Toronto Public Library Catalog Redesign

Testing a beta design of a search catalog and incorporating learnings

The library was set to launch a new version of their search interface, but wanted to sanity test the interface with patrons and incorporate any learnings.

My Role

UX Designer

Teammates

Research Assistant, Program Manager, Library Scientists, Endeca Specialists, Front End Developers, In-House Illustrator

Challenges

Limited time frame and front end resources
No metrics

Methods

User Testing
Faceted Search Design
User Centered Design

Research Findings

The search filters were not being reset after each search resulting in a lot of dead ends. Search results were not designed in a way that users could see or perceive correctly.

The problem and how it was solved

The library had replaced their aging catalog search with a brand new faceted search catalog powered by Endeca. They suspected that interface design had some usability issues, and wanted someone to conduct user testing with patrons in the branches, and then make recommendations.

They’re a smart bunch, most of them highly educated library scientists. I was lucky enough to have been assigned one to conduct the user research and we sought out the library’s personas in person in order to observe them looking for the physical items they already had in hand.

For example, one student had a DVD of the movie Milk, and we had them search the catalog for it while we observed and took notes.
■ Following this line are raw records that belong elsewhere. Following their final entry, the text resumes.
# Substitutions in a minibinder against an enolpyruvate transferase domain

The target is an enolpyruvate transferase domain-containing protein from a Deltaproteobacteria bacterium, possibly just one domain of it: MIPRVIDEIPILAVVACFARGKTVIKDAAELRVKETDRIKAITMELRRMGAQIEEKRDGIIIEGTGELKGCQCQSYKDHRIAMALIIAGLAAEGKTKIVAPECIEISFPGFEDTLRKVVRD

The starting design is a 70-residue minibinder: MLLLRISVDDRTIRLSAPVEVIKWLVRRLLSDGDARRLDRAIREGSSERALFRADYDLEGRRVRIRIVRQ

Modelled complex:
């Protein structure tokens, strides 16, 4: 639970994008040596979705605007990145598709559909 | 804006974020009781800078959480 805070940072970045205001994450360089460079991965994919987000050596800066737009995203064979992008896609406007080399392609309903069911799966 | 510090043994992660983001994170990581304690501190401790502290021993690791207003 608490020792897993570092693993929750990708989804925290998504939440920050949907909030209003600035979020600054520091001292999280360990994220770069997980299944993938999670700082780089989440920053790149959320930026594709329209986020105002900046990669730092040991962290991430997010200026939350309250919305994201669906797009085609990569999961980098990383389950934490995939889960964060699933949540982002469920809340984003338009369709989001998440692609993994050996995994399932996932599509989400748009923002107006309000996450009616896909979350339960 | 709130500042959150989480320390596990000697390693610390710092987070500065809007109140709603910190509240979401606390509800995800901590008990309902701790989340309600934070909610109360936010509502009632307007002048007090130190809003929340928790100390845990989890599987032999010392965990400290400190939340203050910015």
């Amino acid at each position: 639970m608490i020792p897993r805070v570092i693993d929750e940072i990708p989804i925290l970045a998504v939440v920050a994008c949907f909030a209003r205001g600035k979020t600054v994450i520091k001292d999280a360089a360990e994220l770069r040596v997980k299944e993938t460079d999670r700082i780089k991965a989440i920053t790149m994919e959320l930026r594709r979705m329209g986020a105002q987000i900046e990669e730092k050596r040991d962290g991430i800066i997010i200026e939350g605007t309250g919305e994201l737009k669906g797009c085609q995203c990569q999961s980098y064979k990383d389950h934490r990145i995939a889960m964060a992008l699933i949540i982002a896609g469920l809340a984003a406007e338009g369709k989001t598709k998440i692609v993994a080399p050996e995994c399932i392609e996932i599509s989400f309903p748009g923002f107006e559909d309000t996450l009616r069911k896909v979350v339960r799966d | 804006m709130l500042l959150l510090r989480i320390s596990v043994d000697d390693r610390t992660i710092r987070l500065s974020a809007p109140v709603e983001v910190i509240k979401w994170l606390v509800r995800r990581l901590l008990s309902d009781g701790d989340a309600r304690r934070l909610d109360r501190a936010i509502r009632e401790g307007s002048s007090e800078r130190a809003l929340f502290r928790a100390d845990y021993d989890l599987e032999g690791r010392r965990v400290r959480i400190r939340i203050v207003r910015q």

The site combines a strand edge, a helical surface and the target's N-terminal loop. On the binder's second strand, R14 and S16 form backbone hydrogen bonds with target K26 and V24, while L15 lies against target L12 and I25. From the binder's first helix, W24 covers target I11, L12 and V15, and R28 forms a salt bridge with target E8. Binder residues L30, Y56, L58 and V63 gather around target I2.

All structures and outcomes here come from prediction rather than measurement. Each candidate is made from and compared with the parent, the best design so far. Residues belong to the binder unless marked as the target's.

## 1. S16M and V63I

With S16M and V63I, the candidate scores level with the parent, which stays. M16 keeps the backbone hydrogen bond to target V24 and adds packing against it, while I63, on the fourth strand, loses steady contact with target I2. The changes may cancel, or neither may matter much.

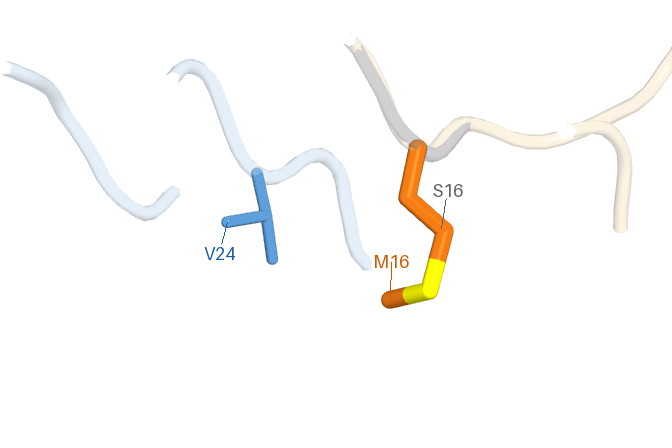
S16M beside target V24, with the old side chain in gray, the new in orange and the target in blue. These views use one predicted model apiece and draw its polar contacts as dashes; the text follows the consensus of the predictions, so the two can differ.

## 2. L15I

Issues were coded and counted, produced in a then-trendy tag cloud format for management presentation
A sample of the included faceted search interaction designs
Borrowing from the online retail world, an audit was performed to derive common conventions for layout of metadata and primary actions on catalog items

Impact

For the first time in their history, a change to the website resulted in a reduce to support call volumes. This was unheard of even for small changes, and this was a massive redesign.